- Born: 1827 near Frankfurt an der Oder, Kingdom of Prussia
- Died: August 12, 1876 (aged 48–49) Baltimore, Maryland, US
- Buried: Har Sinai Cemetery, Baltimore
- Allegiance: Kingdom of Prussia United States of America
- Branch: Prussian Army United States Army
- Rank: Oberleutnant Major (US) Brevet Colonel (US)
- Unit: 5th Maryland Infantry Regiment
- Conflicts: First Schleswig War American Civil War Battle of Antietam;
- Other work: Customs service

= Leopold Blumenberg =

Prussian military officer (1827–1876)

Leopold Blumenberg (1827–1876) was a Prussian Army officer who later served as a Union Army officer during the American Civil War.

==Biography==
Leopold Blumenberg was born in Frankfurt an der Oder, Prussia, and served in the Prussian Army during the First Schleswig War (1848–1852). He married Emilie Pauline Agnes Knorre in Berlin in 1853, where he was described as “the foreman of an umbrella factory” and “of the Jewish persuasion.” After resigning as a first lieutenant, Blumenberg immigrated to Baltimore, Maryland, in 1854. There, he became a successful manufacturer and ardent abolitionist, reportedly influenced by Rabbi David Einhorn to join the Republican Party.

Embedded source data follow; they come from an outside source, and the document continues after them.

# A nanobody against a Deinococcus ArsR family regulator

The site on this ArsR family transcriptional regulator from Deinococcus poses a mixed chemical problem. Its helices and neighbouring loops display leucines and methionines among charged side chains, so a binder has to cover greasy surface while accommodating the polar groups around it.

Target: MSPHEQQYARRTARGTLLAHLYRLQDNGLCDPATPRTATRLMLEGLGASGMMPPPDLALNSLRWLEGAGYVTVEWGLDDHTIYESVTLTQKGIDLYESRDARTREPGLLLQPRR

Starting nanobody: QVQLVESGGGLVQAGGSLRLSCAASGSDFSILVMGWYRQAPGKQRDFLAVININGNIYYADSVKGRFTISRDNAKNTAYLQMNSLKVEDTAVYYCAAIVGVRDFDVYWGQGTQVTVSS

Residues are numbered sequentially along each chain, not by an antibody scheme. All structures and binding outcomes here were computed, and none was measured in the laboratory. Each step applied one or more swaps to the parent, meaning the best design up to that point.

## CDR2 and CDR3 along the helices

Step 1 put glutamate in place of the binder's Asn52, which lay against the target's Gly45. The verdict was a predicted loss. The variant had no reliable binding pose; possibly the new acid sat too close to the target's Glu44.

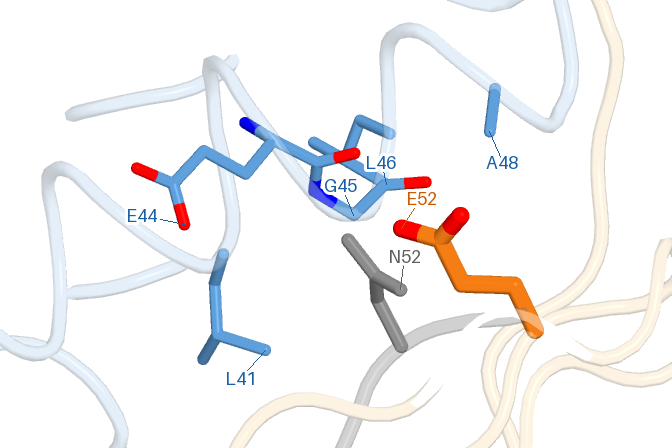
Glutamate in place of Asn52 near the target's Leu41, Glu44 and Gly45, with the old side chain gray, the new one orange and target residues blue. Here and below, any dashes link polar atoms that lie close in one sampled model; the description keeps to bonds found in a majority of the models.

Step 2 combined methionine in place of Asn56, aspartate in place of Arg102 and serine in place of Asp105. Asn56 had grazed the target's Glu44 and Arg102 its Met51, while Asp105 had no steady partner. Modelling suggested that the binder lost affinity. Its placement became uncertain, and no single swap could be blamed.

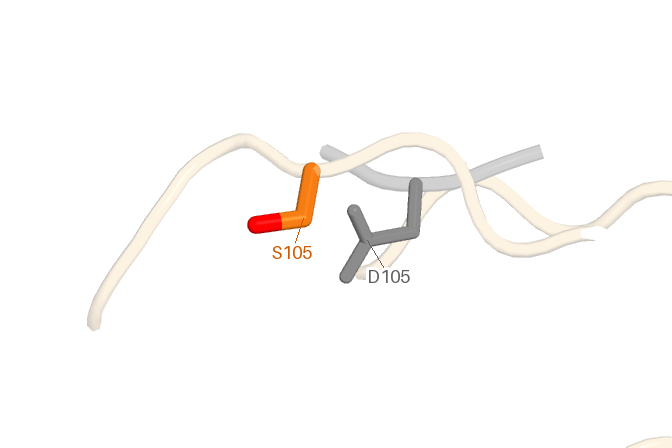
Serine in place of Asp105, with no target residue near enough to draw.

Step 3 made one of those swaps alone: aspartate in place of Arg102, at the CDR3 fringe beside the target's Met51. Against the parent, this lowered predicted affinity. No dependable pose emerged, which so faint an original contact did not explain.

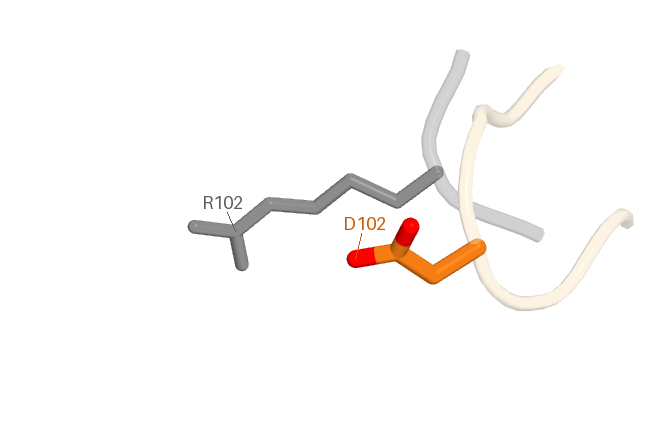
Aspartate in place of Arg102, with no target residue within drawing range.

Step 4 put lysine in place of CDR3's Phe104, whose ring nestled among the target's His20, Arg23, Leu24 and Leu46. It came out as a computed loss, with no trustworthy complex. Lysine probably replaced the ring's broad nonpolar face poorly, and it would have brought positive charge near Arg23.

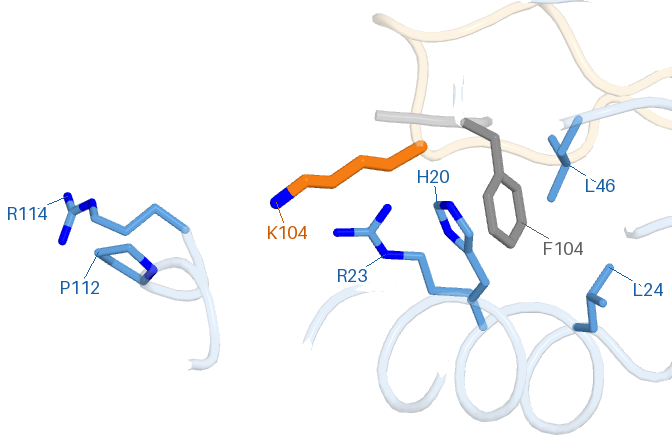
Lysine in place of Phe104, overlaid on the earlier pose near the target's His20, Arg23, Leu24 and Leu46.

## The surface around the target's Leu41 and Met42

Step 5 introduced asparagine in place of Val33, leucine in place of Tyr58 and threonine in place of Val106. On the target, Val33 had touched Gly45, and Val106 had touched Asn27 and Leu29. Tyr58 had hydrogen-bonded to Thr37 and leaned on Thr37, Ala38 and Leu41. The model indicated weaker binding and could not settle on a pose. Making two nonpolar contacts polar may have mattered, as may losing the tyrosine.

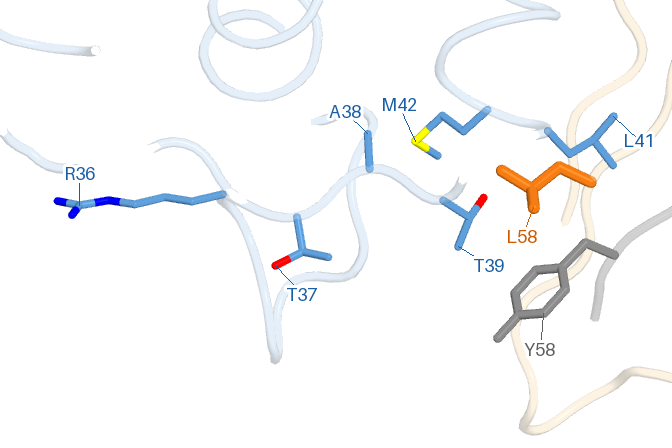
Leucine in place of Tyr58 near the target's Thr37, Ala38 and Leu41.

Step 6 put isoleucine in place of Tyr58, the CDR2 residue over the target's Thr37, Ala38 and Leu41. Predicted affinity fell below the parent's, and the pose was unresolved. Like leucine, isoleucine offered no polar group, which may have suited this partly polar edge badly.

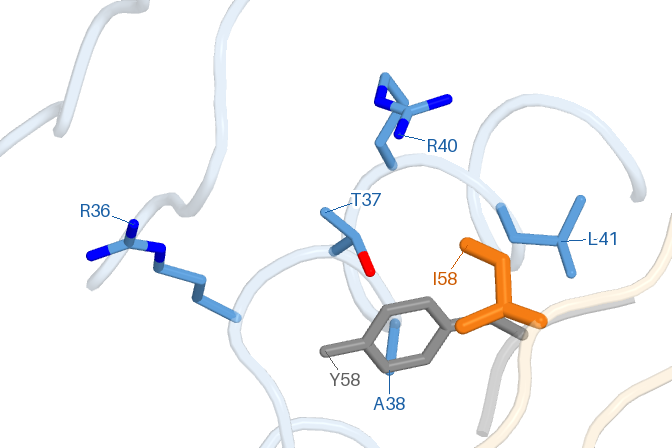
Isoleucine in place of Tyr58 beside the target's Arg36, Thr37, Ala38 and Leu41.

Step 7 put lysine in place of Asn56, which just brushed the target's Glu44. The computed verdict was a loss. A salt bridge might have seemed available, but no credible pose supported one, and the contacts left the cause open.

After the American Civil War broke out Blumenberg joined the 5th Maryland Infantry Regiment, being commissioned as Captain of Company C on September 26, 1861. He quickly advanced to Major. He raised volunteers in Baltimore despite hostility from pro-slavery residents, requiring his house to be guarded. During the Battle of Antietam, he was shot in the thigh by a Confederate sharpshooter, leaving him with a permanent injury.

In May 1863, President Lincoln appointed Blumenberg as provost marshal for Maryland's 3rd District in Baltimore, due to his distinguished service, injury, and Republican affiliation. However, on January 17, 1865, the War Department dismissed him amid accusations of excessive enforcement of conscription laws and torture. Lincoln defended Blumenberg, requesting an inquiry and subsequently appointing him superintendent of warehouses at the Baltimore customhouse after Stanton refused to reinstate him.

President Andrew Johnson later brevetted Blumenberg to Lieutenant Colonel and Colonel for his “gallant and meritorious services” during the Civil War, including the Battle of Antietam. He was also nominated for the brevet grade of Brigadier General but, after changes in laws, the nomination was not confirmed by the Senate. Blumenberg died of Bright's disease on August 12, 1876, and was buried in Har Sinai Cemetery in Baltimore.